▶ **ENTRIES SHOWN**

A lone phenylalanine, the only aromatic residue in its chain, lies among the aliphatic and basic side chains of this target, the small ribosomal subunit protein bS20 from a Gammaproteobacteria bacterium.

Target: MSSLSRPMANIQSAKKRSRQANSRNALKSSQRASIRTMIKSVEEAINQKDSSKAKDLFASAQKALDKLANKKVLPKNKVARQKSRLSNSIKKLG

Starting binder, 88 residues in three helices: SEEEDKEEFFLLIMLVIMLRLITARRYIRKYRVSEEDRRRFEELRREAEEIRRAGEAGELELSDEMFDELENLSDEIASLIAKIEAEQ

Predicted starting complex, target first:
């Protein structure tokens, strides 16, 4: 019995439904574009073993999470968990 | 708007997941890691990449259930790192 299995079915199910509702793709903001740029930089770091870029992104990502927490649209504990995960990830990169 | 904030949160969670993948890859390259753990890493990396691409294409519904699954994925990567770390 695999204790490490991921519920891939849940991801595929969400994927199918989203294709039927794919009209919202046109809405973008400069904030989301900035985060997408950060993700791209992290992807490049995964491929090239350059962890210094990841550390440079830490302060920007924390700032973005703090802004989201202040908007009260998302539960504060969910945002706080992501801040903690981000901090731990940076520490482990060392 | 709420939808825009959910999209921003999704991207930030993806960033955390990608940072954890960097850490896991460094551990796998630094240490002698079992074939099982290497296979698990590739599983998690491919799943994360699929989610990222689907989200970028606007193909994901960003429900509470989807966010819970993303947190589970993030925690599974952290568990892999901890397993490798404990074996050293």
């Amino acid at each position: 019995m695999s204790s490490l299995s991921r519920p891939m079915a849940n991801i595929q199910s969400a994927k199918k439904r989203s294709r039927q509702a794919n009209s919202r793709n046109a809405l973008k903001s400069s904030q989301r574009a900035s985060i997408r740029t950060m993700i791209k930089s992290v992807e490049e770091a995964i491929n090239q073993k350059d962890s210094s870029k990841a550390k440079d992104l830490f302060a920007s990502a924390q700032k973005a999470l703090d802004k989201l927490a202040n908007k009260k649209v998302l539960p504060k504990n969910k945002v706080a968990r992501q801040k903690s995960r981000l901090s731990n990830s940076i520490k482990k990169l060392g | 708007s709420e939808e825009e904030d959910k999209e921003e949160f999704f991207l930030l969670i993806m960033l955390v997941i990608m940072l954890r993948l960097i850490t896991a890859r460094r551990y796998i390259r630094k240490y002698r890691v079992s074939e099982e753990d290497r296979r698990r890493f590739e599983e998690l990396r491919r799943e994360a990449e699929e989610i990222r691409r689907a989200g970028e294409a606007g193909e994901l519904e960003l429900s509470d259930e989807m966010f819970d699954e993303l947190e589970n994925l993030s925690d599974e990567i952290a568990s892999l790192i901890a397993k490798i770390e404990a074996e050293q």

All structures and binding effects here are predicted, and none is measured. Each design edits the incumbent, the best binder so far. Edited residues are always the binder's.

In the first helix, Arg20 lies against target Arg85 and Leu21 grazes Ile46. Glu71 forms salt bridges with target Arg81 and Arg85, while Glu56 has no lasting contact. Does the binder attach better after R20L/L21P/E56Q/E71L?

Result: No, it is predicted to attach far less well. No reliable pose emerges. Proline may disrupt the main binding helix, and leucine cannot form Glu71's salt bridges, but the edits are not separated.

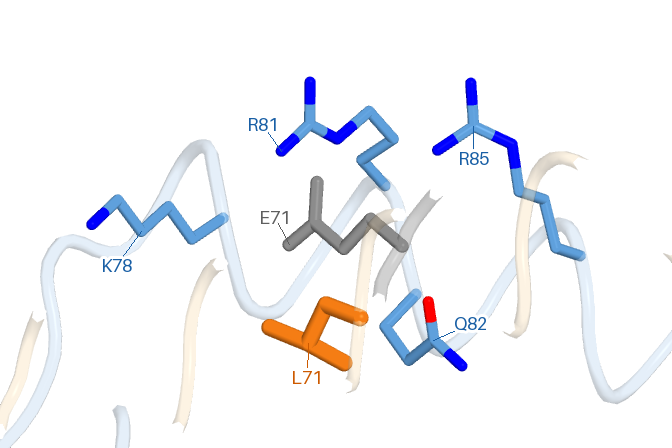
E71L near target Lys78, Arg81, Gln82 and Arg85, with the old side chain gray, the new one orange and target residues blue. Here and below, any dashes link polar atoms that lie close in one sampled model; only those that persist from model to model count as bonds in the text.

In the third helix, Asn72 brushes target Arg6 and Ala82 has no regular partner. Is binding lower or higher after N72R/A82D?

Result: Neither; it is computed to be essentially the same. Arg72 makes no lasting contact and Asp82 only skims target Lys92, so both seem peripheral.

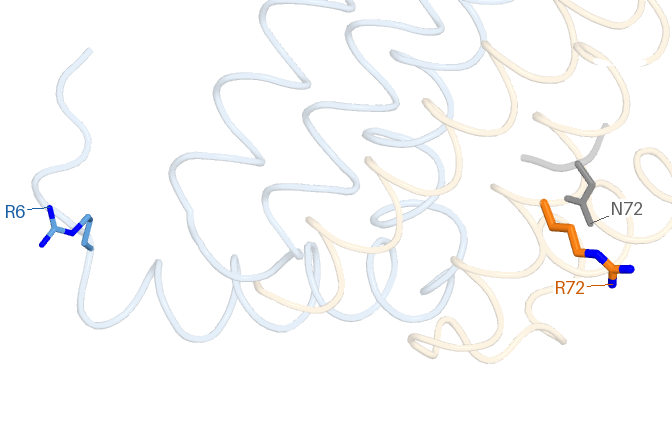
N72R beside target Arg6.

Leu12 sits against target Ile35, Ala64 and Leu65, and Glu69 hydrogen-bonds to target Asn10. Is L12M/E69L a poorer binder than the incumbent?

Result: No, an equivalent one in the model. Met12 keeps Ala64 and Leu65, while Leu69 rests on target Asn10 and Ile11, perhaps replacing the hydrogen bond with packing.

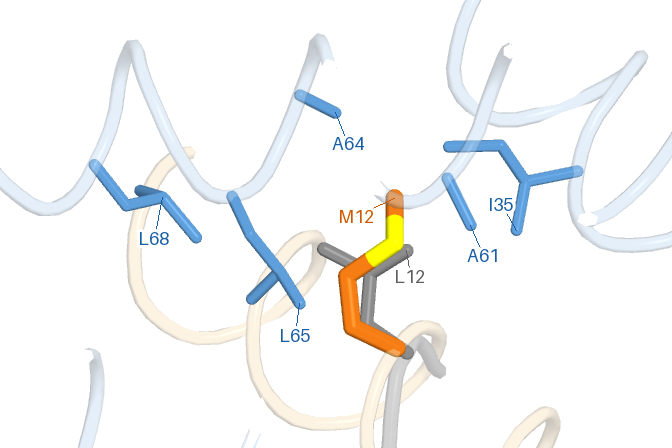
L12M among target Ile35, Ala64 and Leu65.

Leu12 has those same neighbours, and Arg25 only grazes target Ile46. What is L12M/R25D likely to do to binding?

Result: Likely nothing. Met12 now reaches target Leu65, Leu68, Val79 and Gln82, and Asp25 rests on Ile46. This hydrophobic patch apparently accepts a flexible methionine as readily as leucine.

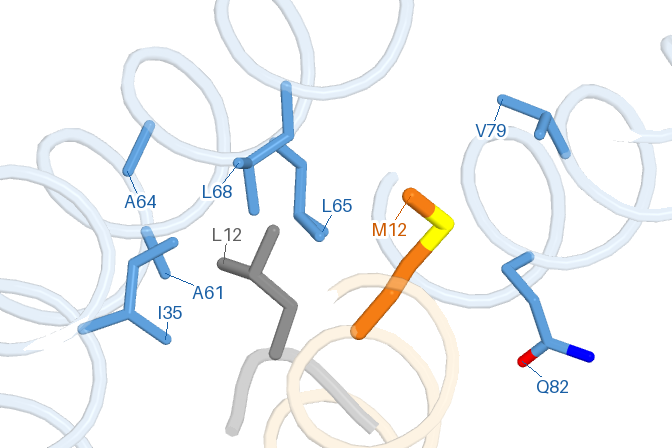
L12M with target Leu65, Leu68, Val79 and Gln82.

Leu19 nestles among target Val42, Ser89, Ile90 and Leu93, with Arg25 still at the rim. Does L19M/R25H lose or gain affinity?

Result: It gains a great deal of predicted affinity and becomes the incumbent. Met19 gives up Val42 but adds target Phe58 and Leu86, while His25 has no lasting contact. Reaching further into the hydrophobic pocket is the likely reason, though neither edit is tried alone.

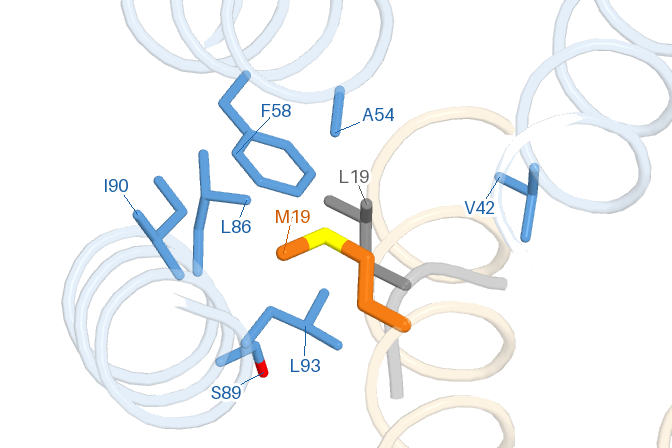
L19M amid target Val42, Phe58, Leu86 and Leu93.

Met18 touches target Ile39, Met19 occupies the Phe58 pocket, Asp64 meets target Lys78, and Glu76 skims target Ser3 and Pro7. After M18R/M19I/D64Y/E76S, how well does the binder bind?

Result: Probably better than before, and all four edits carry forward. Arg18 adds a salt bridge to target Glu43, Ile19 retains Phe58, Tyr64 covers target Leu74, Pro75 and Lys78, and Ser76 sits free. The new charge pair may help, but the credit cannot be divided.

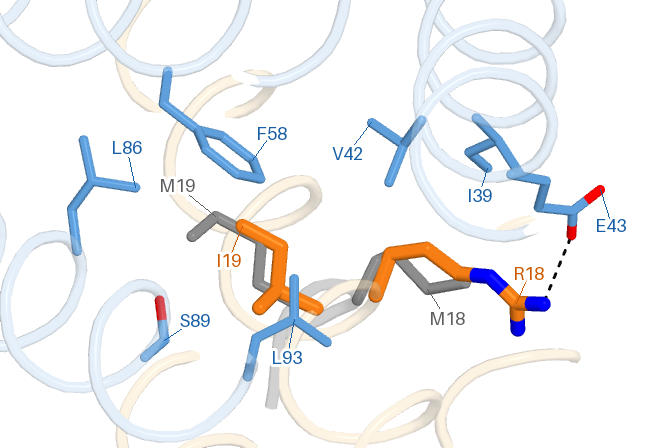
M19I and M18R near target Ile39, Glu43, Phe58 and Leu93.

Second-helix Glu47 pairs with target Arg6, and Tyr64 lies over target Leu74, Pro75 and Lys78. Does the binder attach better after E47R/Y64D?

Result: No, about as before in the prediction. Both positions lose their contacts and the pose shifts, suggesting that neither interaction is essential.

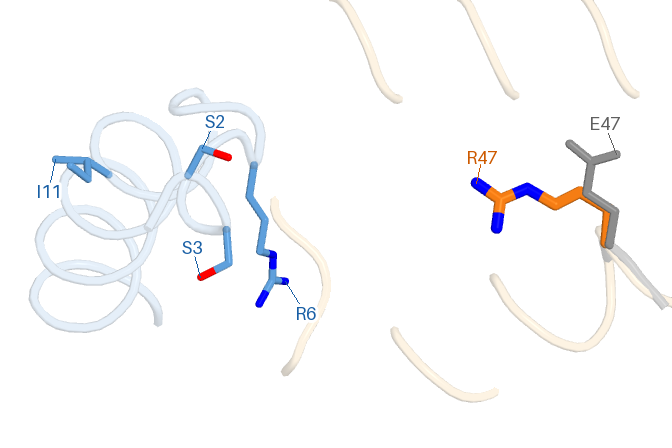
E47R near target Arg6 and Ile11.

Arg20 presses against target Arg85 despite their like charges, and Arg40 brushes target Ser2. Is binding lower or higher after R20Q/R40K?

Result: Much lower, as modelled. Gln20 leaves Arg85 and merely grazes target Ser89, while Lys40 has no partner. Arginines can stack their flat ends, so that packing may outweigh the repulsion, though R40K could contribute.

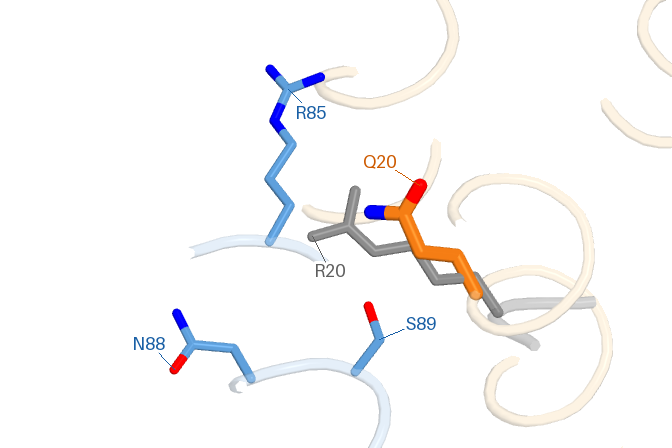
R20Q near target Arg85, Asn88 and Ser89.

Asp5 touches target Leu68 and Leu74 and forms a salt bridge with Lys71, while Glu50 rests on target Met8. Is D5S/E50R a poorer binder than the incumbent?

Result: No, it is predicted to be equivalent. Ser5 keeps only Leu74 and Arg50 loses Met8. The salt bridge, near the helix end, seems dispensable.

▶ **WHAT YOU WILL DO**
Please output, exactly and with no pictures, only the lines from the one containing "E47R near target Arg6 and Ile11." through the final line of the records above.

▶ **RESULT**
E47R near target Arg6 and Ile11.

Arg20 presses against target Arg85 despite their like charges, and Arg40 brushes target Ser2. Is binding lower or higher after R20Q/R40K?

Result: Much lower, as modelled. Gln20 leaves Arg85 and merely grazes target Ser89, while Lys40 has no partner. Arginines can stack their flat ends, so that packing may outweigh the repulsion, though R40K could contribute.

R20Q near target Arg85, Asn88 and Ser89.

Asp5 touches target Leu68 and Leu74 and forms a salt bridge with Lys71, while Glu50 rests on target Met8. Is D5S/E50R a poorer binder than the incumbent?

Result: No, it is predicted to be equivalent. Ser5 keeps only Leu74 and Arg50 loses Met8. The salt bridge, near the helix end, seems dispensable.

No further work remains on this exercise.